Les responsables de la gestion d'Imserso et les associations patronales des agences se sont réunis pour faire le point sur le déroulement de la saison. Une réunion qui, comme Hosteltur l'a appris pour la première fois, a été « productive », comme l'a déclaré César Gutiérrezde FETAVE, qui souligne que ce type de réunion n'est généralement pas courant seulement deux mois après le début du programme, mais aussi « qu'il s'agit d'un réunion très décisive et exécutive« 

Le problème du supplément de 100 euros, résolu

Lors de cette réunion, il a été informé des responsables de l'Imserso du principales préoccupations et difficultés auxquelles les agences de voyages sont confrontées dans cette période. L'une des nouveautés et le sujet le plus controversé de cette édition a été le 100 euros de supplémentsapplicable aussi bien en haute saison qu'à partir du deuxième voyage.

Entre autres aspects, le problème posé par le supplément de 100 euros qui, dans certains cas, était facturé de manière inappropriée lors du premier voyage. Une situation qui Le problème a été résolu il y a trois semaines. dit Gutiérrez.
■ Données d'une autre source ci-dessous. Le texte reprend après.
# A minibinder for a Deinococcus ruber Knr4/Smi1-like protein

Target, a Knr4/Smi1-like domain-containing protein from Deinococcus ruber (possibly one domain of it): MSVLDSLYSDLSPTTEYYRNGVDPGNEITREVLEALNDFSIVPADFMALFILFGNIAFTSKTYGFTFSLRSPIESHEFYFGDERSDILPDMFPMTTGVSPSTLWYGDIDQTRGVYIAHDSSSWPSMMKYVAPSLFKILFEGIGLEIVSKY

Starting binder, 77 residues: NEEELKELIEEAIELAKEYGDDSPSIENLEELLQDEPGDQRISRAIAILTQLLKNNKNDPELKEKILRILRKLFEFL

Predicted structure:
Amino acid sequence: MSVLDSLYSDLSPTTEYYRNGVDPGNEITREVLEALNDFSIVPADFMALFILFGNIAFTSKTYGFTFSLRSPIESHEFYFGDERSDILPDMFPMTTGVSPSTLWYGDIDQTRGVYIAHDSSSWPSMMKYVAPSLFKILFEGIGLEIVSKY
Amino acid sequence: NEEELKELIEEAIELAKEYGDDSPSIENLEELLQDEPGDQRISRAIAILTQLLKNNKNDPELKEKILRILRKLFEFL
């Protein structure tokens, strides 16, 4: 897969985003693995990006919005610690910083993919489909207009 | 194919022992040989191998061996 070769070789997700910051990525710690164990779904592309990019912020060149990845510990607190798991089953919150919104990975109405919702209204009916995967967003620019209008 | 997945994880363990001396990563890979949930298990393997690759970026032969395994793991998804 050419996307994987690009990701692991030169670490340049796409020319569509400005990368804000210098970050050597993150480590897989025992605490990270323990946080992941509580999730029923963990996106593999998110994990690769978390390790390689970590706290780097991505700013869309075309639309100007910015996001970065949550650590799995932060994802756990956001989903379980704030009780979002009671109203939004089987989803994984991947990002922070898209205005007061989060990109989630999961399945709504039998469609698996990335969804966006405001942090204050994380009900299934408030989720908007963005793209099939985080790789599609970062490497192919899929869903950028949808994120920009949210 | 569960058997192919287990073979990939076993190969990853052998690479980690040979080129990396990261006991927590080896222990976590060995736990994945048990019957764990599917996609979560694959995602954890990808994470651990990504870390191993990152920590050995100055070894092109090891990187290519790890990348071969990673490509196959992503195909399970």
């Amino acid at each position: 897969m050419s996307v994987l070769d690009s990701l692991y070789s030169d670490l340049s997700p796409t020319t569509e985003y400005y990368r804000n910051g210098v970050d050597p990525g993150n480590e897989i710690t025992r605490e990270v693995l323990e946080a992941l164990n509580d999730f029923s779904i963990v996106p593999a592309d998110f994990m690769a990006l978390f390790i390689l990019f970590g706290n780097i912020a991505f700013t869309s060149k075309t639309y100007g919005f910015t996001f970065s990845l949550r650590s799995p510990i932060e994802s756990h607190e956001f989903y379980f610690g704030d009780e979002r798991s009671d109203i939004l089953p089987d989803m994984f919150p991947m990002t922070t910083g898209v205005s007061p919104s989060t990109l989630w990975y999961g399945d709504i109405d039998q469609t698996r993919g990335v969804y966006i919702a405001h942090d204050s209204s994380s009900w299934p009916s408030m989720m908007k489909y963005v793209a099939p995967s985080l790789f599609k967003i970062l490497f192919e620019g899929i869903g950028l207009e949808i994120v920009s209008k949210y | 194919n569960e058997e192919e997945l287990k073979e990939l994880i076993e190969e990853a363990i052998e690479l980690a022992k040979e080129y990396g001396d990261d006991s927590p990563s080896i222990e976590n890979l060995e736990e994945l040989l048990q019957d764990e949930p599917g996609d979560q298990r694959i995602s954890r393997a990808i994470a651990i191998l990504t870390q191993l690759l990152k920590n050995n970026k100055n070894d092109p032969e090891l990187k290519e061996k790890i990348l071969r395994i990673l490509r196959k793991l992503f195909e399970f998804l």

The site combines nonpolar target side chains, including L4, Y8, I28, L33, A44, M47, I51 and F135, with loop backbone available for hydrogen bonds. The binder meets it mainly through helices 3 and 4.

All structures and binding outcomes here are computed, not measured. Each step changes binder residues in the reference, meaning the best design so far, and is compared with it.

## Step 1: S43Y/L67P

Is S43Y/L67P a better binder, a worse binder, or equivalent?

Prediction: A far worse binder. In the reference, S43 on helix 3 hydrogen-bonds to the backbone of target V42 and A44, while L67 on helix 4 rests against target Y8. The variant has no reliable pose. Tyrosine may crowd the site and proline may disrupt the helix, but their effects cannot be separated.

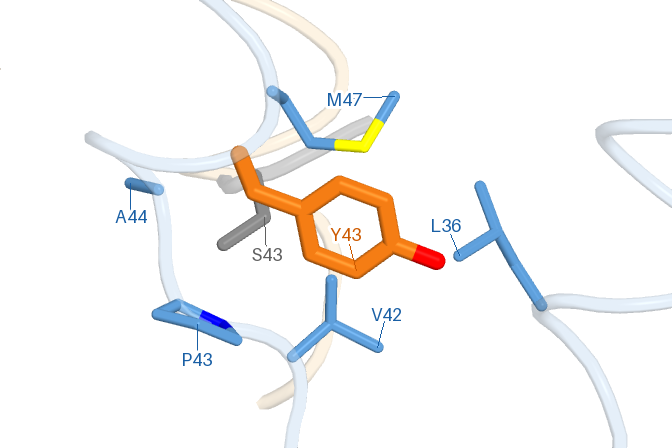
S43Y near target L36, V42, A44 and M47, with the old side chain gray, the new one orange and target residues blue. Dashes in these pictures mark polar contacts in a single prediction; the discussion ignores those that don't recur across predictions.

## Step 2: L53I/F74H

Quant au Modifications possibles pour la prochaine éditionle président de FETAVE souligne que, de la part de la direction d'Imserso, ils n'ont pas été détaillés, bien que nous voulons avoir le point de vue des agences. Et que lors de la réunion, ils ont principalement abordé problèmes de commercialisation vie quotidienne, tout en soulignant la nécessité de formation accrue pour les agents de voyages qui vendent les voyages Imserso, ce qui est particulièrement important, selon Gutiérrez, car « en fin de compte, ceux qui vendent ce sont les agents de voyages ».

Des changements dans le marketing ?

Le goulots d'étranglement dans les réserves C'est également l'une des plaintes les plus fréquentes des agences de voyages, un problème dont Imserso est conscient, dit César Gutiérrez, mais qui « a une solution difficile ». En ce sens, le président de la Fetave souligne que « il s'agit d'un programme social, l'un de ses objectifs est d'essayer d'aider les voyageurs qui, en raison de diverses circonstances, ont la vie plus compliquée, il faut donc leur donner la préférence. Comme alternative, il a été proposé que la commercialisation se fasse en trois jours et non en deux comme actuellement, mais un peu plus ».